ABF has an advantage with a large network of professional support for different dimensions of this project. ABF’s urban farms benefit from the volunteer efforts from students and staff at the Department of Landscape Architecture at Cal Poly Pomona. Volunteer Master Gardeners supply a stead stream of knowledge in strategizing sustainable growing methods in LA microclimates. Beyond the support for ABF’s urban farm design and growing methods, our urban farmers have access to volunteer mental health support from licensed therapists.

Recognizing the intensity and enormous scope of work required to support the successful reintegration of formerly incarcerated persons, ABF continues to engage other organizations to share resources, combine efforts and enlarge its impact.

Please list at least two major barriers/challenges you anticipate. What is your strategy for ensuring a successful implementation?

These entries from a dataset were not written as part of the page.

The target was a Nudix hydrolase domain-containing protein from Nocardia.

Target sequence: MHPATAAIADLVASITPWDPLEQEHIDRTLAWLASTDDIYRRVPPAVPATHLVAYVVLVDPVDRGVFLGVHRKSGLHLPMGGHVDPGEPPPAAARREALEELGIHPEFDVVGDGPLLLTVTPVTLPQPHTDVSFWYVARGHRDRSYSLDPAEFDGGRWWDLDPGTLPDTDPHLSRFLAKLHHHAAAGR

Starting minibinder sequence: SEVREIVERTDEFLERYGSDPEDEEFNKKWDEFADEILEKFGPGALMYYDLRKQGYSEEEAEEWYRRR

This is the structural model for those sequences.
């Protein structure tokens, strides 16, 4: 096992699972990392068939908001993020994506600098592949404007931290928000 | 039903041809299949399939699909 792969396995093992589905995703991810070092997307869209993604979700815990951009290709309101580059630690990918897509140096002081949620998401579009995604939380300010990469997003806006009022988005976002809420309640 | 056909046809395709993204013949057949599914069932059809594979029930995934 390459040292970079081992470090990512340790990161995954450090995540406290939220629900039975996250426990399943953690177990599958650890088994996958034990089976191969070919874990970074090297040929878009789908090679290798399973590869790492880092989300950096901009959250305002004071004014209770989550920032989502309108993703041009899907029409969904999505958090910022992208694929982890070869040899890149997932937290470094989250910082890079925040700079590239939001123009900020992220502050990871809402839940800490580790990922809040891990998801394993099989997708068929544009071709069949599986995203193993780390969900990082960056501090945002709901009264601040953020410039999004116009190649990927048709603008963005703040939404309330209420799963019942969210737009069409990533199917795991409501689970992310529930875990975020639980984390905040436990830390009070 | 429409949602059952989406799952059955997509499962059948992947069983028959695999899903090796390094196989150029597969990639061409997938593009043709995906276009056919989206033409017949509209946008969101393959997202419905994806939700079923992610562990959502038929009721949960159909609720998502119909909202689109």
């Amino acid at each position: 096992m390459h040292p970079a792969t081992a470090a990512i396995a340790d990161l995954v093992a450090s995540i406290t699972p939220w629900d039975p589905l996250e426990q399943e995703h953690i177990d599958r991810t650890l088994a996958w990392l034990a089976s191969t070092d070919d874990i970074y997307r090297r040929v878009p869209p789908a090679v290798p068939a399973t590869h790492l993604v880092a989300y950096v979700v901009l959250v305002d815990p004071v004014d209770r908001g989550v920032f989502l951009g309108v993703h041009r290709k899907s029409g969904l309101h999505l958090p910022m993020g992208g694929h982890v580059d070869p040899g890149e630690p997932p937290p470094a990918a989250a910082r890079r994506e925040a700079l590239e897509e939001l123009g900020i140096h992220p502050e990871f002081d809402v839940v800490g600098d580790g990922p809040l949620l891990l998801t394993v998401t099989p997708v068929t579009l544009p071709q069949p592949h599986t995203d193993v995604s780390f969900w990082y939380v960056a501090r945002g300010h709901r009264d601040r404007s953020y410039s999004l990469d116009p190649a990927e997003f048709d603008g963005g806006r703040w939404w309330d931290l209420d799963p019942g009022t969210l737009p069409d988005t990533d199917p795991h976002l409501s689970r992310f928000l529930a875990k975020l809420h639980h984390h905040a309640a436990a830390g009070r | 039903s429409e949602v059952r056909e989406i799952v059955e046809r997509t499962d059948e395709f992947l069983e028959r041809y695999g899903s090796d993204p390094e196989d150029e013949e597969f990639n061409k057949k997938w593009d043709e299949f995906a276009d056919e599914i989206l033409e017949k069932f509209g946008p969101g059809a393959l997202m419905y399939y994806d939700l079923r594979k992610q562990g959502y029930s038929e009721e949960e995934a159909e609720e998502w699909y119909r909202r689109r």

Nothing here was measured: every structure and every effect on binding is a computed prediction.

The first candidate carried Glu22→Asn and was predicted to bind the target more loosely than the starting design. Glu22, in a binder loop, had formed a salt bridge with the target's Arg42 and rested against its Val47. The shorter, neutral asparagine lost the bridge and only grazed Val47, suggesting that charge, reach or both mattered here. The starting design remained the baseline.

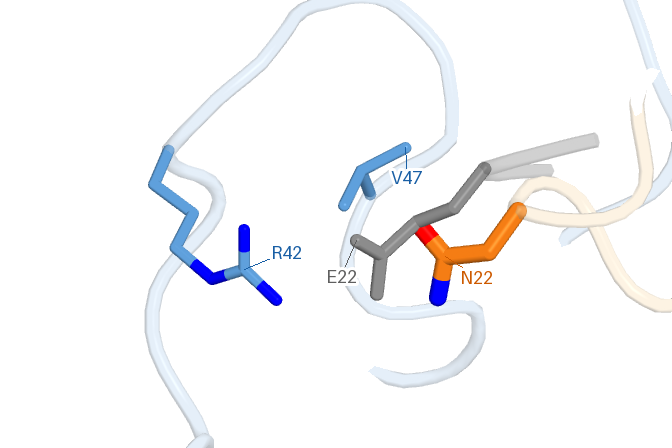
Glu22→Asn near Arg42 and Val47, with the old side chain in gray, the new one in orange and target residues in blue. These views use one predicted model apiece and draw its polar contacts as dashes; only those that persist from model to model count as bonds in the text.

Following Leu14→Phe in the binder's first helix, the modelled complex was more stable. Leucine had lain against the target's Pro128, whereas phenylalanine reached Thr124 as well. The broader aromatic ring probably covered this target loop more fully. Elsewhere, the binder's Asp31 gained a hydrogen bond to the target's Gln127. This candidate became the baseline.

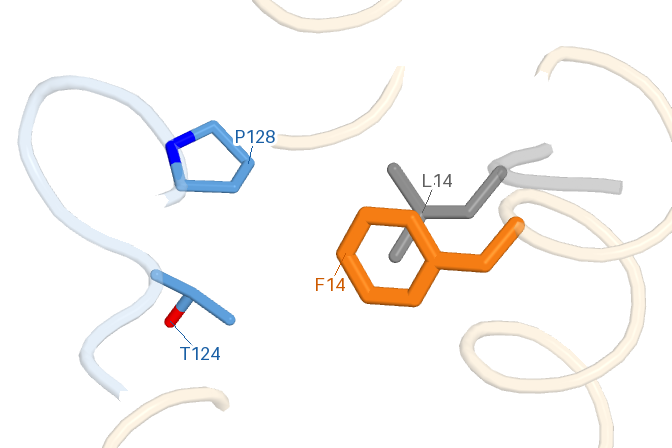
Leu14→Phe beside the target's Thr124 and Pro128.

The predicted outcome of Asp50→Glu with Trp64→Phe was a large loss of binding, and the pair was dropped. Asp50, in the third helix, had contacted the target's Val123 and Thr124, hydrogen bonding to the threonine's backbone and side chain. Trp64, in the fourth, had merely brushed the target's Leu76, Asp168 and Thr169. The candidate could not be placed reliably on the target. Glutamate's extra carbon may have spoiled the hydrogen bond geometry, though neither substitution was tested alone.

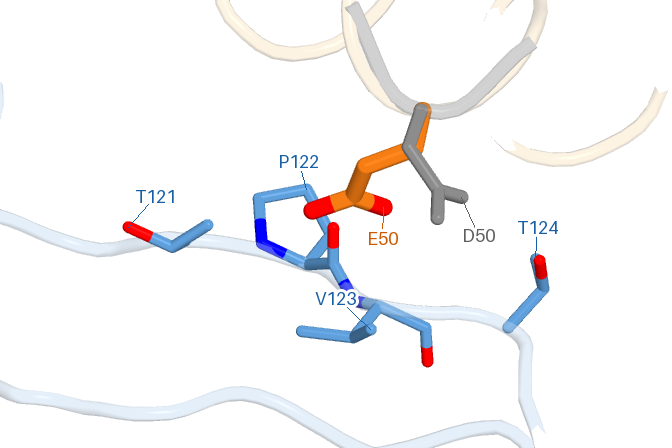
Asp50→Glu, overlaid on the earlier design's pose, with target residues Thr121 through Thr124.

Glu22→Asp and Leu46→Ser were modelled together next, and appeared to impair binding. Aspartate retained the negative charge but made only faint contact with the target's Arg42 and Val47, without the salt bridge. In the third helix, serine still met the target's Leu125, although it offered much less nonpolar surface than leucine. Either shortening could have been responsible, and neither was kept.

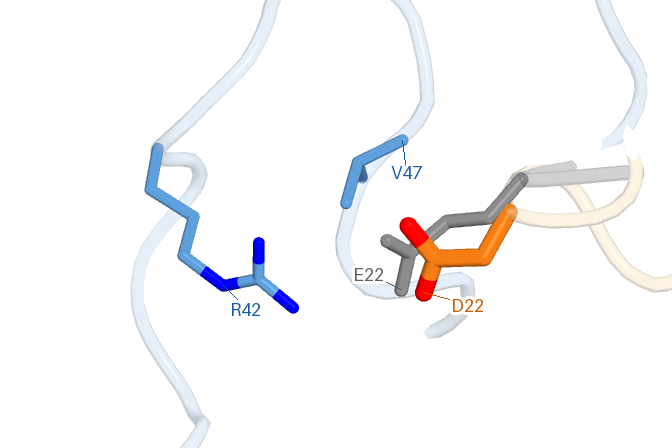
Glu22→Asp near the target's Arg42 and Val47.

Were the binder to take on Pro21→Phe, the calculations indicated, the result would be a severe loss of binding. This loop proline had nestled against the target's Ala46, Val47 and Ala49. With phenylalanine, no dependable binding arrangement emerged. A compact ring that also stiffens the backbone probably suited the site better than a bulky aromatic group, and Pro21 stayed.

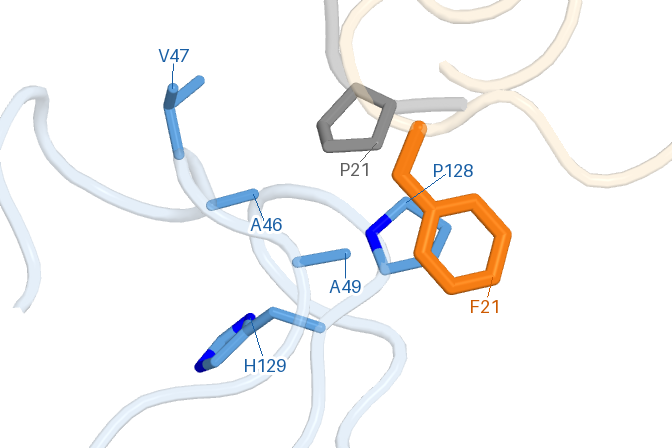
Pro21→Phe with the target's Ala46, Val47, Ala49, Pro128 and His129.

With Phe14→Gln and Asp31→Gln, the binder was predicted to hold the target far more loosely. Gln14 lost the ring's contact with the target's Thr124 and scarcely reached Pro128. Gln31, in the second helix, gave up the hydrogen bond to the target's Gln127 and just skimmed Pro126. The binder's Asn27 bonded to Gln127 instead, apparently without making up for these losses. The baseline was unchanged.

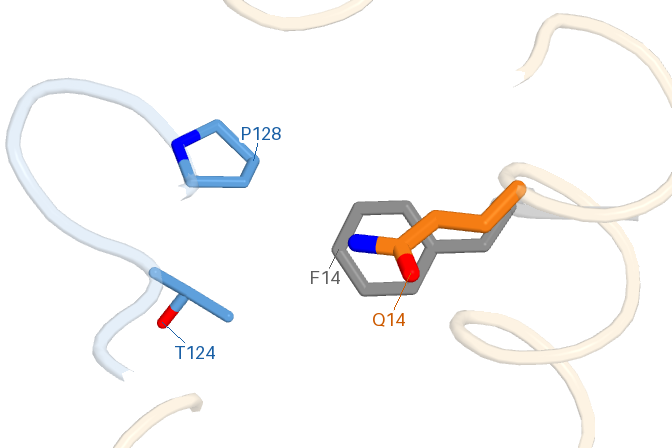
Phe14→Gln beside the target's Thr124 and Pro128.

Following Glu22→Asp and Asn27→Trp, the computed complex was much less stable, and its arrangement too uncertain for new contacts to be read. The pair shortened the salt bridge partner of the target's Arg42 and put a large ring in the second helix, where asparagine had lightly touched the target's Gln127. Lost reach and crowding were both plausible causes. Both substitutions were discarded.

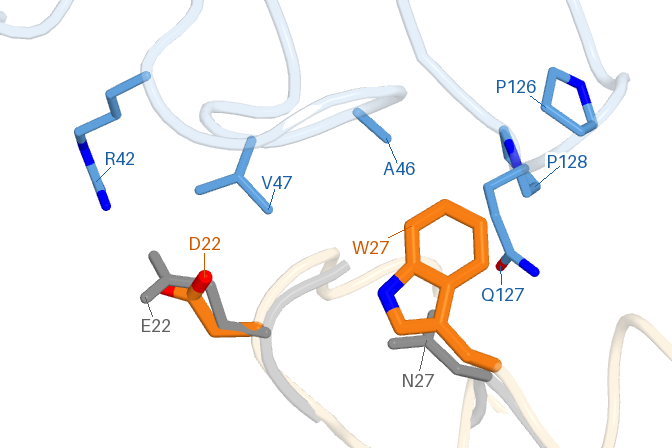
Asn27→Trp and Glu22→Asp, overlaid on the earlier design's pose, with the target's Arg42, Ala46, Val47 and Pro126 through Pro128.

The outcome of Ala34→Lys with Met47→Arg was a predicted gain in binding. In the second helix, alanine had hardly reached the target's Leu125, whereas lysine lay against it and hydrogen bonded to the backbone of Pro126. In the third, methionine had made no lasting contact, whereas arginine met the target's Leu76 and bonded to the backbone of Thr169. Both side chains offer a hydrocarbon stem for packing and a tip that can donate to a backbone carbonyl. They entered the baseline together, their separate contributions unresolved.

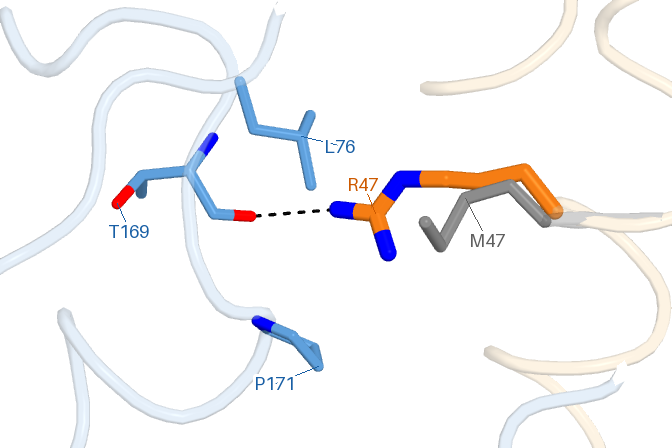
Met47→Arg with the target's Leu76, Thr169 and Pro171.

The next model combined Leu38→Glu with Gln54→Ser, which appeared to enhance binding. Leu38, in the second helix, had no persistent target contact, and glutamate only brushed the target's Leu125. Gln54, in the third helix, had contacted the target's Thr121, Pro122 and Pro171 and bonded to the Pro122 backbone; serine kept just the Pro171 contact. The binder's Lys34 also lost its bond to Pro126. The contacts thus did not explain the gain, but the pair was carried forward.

ABF anticipates that one major challenge to the implementation of this project is also its likely reason for success. At this stage, one particular challenge for the implementation of this project is its uniqueness and novelty in LA. This project is unique insofar as it intends collaboration with partner-organizations beyond namesake.

ABF will install urban farms within the properties of partner reentry organizations and train its residents as urban farmers who are responsible for growing food in LA’s food deserts. This is a unique and novel project in an LA that faces the hard challenges of welcoming the influx of released prisoners and redressing the problem of its food deserts with the establishment of urban farms.

These rapidly growing challenges are moving at a record pace, and the scope of work to garner community buy-in and support is a slower process. ABF’s strategy to this challenge of the recent rapid release of prisoners and the prevalence of food deserts is a process of enriching the life of the communities that house our urban farms by supplying the neighborhood with healthy food.

ABF anticipates that another major challenge to the implementation of this project is the risk of relapse and recidivism with the formerly incarcerated workforce. From our background of employing and training formerly incarcerated persons, ABF’s high performing team has a heightened awareness of the higher risk of relapse among formerly incarcerated persons. The reentry process is fraught with its set of challenges, and a person with a past substance abuse history, for whatever reason, may relapse.

Aside from substance abuse, formerly incarcerated persons may have another set of personal challenges that could inhibit a readiness to work consistently and committedly. ABF and its partner-organizations plan to navigate through this anticipated challenge and ensure successful implementation through its larger and combined network of support services that include health professionals equipped to respond to relapse.